Take every line from the material that has the word "helix" in it.
===== RECORD SET
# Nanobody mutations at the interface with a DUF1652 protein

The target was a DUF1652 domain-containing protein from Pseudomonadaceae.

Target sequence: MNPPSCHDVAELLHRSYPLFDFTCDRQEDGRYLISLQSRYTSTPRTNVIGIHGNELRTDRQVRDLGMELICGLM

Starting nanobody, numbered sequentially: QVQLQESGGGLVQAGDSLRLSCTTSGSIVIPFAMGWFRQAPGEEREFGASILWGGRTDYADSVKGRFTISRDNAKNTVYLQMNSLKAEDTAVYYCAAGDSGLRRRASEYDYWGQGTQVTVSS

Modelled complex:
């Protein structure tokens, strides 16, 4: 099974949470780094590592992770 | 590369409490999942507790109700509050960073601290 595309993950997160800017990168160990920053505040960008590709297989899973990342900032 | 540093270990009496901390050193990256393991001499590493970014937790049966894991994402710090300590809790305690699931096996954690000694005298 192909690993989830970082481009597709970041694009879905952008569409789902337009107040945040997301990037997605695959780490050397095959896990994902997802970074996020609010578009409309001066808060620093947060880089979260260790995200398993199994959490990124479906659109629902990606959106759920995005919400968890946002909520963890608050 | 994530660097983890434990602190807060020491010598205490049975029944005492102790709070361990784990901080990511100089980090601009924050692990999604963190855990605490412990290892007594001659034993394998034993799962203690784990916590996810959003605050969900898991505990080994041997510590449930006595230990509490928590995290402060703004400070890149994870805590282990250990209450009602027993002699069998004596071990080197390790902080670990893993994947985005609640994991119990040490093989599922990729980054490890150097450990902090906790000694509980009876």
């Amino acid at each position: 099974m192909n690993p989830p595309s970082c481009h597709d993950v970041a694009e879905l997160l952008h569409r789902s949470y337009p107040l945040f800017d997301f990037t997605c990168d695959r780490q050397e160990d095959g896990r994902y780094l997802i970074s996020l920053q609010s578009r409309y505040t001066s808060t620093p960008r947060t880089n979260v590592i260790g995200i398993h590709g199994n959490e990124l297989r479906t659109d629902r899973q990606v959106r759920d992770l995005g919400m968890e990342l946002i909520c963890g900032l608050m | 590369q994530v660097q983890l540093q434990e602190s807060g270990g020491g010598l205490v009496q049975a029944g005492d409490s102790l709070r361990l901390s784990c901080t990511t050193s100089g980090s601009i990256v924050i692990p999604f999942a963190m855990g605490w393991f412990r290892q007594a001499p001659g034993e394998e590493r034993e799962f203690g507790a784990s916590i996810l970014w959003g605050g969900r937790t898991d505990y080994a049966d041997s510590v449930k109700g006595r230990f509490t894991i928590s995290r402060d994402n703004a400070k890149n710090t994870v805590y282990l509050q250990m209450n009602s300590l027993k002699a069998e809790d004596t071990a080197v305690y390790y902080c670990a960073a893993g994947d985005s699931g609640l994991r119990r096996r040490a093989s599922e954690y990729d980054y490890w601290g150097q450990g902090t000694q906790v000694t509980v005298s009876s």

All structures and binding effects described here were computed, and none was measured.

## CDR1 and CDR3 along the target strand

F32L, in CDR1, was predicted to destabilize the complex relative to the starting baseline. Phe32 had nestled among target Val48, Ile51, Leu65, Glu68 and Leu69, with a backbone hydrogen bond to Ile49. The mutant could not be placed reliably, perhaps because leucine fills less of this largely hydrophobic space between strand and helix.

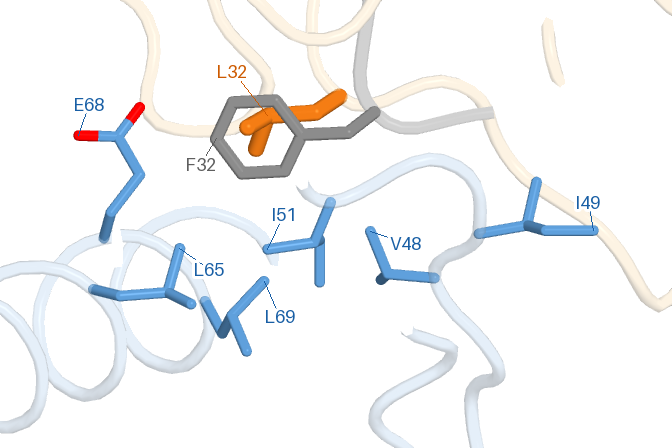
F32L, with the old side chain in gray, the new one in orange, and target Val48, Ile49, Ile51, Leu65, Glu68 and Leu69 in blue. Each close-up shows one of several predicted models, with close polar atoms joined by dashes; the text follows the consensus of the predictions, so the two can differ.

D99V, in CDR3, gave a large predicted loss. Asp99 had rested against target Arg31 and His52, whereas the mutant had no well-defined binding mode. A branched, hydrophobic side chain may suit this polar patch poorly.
==========
===== RECORD SET
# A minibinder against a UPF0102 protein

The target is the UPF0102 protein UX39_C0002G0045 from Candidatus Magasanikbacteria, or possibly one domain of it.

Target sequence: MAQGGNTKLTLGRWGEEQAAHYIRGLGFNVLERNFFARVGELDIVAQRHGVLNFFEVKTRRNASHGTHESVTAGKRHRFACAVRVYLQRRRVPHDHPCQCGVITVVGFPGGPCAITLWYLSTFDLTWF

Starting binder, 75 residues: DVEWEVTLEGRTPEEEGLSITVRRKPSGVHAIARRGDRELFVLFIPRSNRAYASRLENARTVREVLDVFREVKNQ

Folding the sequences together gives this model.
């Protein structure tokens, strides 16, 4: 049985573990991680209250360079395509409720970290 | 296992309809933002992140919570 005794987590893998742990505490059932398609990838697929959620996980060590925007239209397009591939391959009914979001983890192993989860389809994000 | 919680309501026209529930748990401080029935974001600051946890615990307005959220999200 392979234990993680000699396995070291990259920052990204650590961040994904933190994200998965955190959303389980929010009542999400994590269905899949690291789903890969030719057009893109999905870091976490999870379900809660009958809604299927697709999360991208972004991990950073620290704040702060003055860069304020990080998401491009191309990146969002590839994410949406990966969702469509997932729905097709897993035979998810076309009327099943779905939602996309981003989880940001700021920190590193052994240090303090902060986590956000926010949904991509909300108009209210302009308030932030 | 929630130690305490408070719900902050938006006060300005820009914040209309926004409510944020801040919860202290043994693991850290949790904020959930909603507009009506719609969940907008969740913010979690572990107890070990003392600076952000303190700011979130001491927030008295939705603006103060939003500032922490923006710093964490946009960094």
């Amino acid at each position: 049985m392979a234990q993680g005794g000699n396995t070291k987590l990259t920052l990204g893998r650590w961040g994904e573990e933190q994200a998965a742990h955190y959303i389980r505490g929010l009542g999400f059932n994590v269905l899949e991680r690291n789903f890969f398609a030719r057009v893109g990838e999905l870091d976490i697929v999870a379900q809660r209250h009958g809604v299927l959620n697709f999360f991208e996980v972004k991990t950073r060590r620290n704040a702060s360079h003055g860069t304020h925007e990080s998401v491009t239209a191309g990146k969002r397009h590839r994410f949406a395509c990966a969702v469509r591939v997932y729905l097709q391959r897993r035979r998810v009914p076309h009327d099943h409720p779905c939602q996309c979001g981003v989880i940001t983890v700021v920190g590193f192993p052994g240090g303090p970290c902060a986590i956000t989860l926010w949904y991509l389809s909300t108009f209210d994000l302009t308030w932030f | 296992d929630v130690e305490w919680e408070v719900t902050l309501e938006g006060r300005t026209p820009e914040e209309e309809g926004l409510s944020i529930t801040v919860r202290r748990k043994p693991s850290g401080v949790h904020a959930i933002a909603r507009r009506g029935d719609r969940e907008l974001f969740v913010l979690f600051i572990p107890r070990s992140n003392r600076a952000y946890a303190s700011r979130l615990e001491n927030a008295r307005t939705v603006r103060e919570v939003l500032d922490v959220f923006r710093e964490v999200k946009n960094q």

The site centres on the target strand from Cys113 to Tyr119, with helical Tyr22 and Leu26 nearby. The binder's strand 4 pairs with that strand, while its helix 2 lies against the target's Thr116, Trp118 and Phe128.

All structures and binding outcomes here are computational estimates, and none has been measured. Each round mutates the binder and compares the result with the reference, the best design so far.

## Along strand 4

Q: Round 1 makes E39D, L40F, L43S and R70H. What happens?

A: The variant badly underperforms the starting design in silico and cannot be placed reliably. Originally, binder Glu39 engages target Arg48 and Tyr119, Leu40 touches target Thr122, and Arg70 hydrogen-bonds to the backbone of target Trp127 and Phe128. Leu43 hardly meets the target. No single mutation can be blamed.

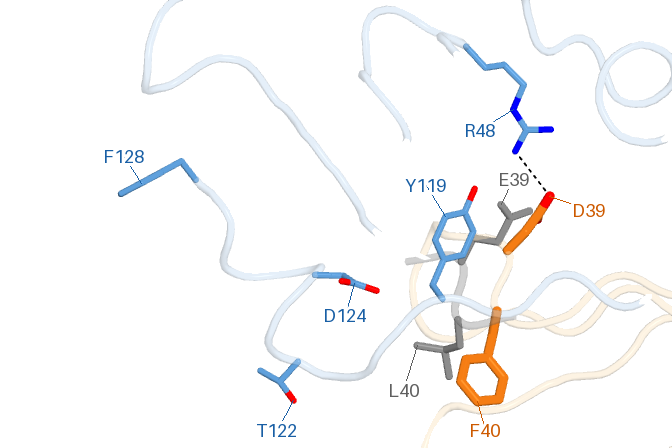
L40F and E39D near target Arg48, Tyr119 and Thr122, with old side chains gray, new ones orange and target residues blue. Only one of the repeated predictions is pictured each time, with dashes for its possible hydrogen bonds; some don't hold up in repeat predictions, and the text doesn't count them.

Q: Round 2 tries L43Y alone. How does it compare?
==========
RESULT BELOW –
F32L, in CDR1, was predicted to destabilize the complex relative to the starting baseline. Phe32 had nestled among target Val48, Ile51, Leu65, Glu68 and Leu69, with a backbone hydrogen bond to Ile49. The mutant could not be placed reliably, perhaps because leucine fills less of this largely hydrophobic space between strand and helix.
The site centres on the target strand from Cys113 to Tyr119, with helical Tyr22 and Leu26 nearby. The binder's strand 4 pairs with that strand, while its helix 2 lies against the target's Thr116, Trp118 and Phe128.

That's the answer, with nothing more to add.